I wonder if anyone has pointed out to our conservative state legislature members that the budget decisions they are making will result in human fatalities. That people will die as a direct result of their aversion to raise the revenue needed to provide basic services.
I have been going on and on about what the state budget is going to do to public education in the state, and it should be to no one’s surprise that at the bottom of it is an agenda to ruin public education so that school vouchers are the wave of the future along with the privatization of education. All of that, however, is long-range and therefore reversible at some point.
What they are doing to public healthcare, however, is more immediate. People. Will. Die.
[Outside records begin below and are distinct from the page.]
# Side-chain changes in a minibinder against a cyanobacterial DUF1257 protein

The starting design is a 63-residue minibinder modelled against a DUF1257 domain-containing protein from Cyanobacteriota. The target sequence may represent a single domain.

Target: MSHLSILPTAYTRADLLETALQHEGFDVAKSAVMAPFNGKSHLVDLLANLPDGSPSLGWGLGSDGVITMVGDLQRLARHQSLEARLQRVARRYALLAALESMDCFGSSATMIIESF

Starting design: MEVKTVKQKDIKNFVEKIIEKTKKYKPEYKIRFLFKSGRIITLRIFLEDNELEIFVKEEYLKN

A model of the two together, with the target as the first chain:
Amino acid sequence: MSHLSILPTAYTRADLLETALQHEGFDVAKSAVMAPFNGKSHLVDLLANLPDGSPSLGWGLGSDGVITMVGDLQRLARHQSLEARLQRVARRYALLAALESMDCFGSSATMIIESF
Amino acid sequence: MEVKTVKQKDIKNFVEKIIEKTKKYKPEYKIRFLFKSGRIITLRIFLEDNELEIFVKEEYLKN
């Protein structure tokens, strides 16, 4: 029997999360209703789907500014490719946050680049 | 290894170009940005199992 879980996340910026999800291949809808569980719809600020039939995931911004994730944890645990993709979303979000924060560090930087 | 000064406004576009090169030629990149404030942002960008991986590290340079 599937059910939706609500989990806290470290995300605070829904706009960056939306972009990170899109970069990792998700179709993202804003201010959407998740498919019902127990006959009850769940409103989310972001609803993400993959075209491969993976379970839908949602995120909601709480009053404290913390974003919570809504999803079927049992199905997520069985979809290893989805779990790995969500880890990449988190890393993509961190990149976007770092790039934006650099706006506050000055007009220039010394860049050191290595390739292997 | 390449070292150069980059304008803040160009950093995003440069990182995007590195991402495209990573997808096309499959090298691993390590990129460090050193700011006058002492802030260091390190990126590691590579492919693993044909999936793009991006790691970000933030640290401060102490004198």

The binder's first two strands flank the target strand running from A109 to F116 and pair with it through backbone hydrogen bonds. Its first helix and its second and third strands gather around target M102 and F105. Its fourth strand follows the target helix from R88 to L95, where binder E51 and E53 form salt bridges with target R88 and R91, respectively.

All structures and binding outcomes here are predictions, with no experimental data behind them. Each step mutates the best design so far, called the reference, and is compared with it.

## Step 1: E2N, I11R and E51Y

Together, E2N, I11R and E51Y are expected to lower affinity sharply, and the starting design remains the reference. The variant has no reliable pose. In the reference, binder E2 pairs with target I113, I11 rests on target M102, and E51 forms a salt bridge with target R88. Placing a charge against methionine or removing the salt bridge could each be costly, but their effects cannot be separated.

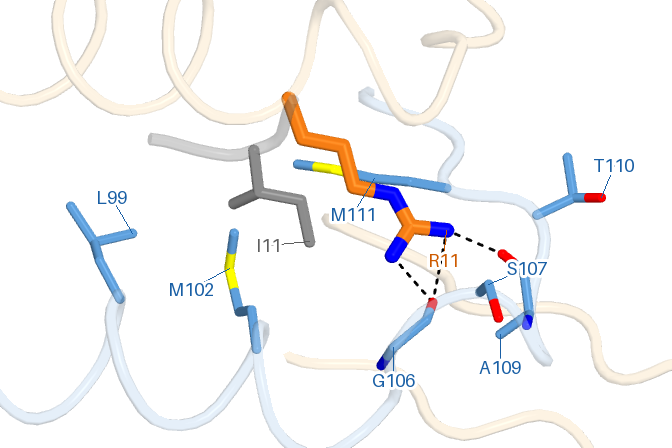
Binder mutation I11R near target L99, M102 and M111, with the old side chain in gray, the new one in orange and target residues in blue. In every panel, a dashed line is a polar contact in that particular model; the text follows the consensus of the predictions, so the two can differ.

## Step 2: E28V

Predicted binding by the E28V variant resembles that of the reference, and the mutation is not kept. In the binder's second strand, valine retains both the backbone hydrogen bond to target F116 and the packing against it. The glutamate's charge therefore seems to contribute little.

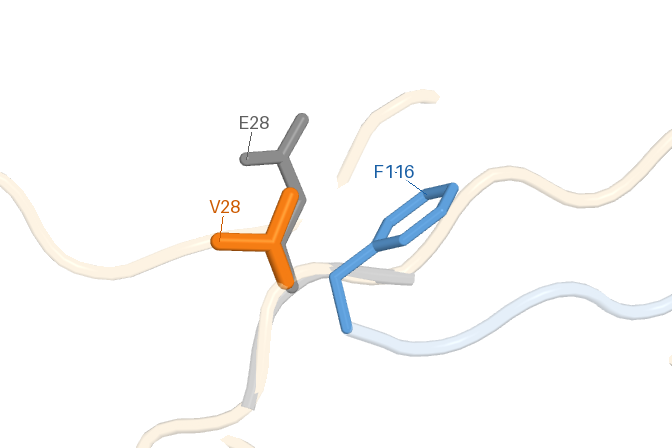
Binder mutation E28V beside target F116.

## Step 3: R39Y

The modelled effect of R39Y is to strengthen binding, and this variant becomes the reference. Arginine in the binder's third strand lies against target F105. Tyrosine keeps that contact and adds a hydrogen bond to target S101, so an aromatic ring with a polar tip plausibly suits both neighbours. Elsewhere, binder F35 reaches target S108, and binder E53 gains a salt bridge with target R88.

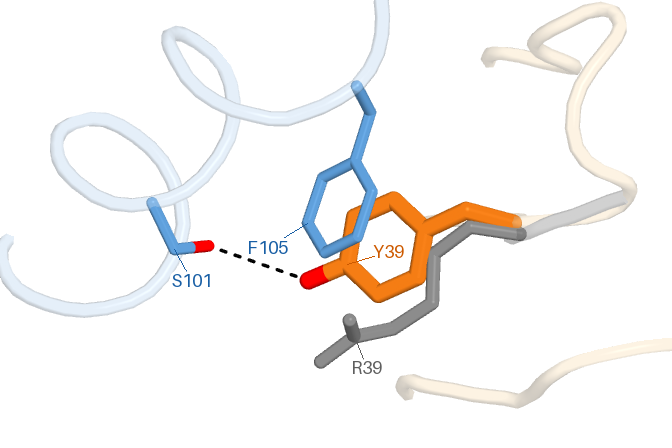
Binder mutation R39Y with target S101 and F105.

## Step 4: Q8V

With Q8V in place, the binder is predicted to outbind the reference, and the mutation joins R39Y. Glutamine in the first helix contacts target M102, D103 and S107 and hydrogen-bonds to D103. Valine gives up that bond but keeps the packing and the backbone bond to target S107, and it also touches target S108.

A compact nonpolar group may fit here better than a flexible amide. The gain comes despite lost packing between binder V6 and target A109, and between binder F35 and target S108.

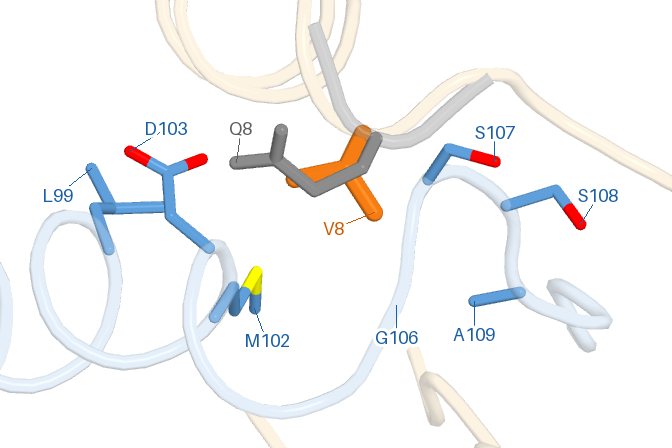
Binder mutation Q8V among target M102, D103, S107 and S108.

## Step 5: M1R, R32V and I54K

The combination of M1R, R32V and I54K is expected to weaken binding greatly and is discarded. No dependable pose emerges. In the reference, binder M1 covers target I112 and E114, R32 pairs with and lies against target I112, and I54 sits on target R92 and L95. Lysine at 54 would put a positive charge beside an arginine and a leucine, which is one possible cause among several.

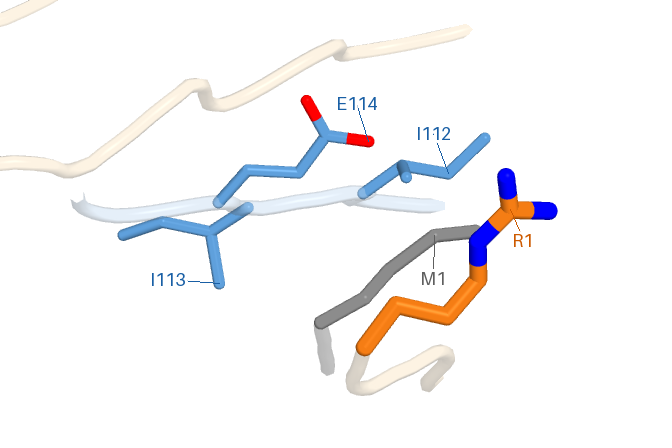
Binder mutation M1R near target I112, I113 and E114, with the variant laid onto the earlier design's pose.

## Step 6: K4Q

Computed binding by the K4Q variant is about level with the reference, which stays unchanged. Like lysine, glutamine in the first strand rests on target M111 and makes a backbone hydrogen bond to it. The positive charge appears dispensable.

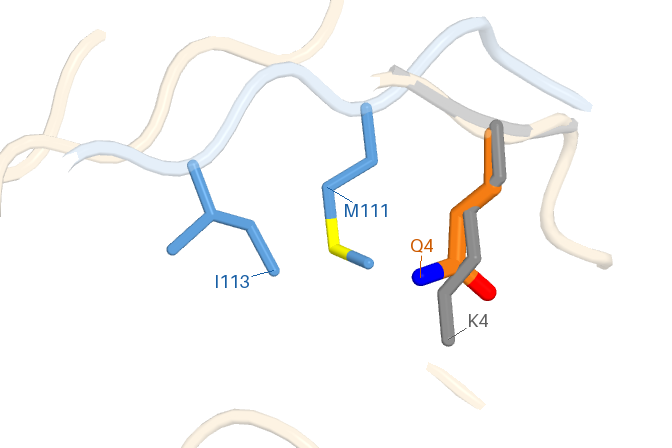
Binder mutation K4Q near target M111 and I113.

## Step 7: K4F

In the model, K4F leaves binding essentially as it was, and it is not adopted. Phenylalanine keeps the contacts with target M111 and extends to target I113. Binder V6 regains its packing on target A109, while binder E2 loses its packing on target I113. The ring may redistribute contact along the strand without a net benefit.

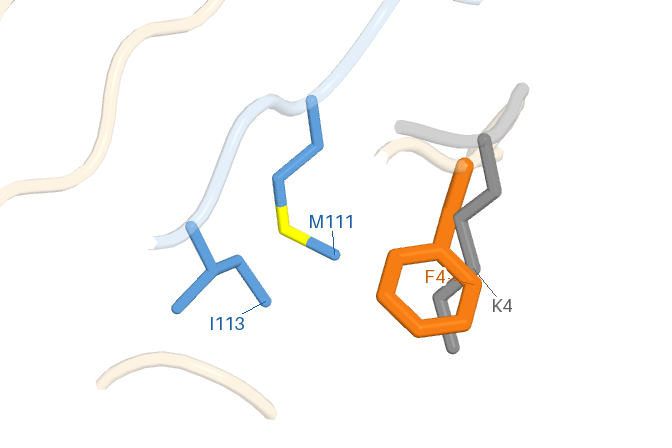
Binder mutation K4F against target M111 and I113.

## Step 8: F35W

This article in the Austin American-Statesman lays it all out. The plan is to cut state support of private attendant care services. These are the one on one services that enables the elderly to remain in their homes, but with a daily visit from a healthcare provider being paid the minimum wage to assist these people with doing the things that they now find difficult to accomplish on their own. Like bathing. Like dressing. Like cooking.
At the present time, 125,000 Texans are being provided these services. But if they are withdrawn, what do these people do? By definition, if you cannot take care of yourself in your home, a nursing home is the answer. But the cost to the state if this is the only alternative is four times what it would be with attendant care services. And funding to nursing homes is being cut as well. These people are essentially trapped.
I find that just a little cold. I don’t know how these people can live with themselves knowing that they are about to make life-altering decisions for the weakest among us.
Life-altering as in death-making.
Most people, I think, aren’t this cold-hearted. Even in the most conservative parts of the state people are asking themselves whether we can come up with the funding necessary to avoid these draconian cuts.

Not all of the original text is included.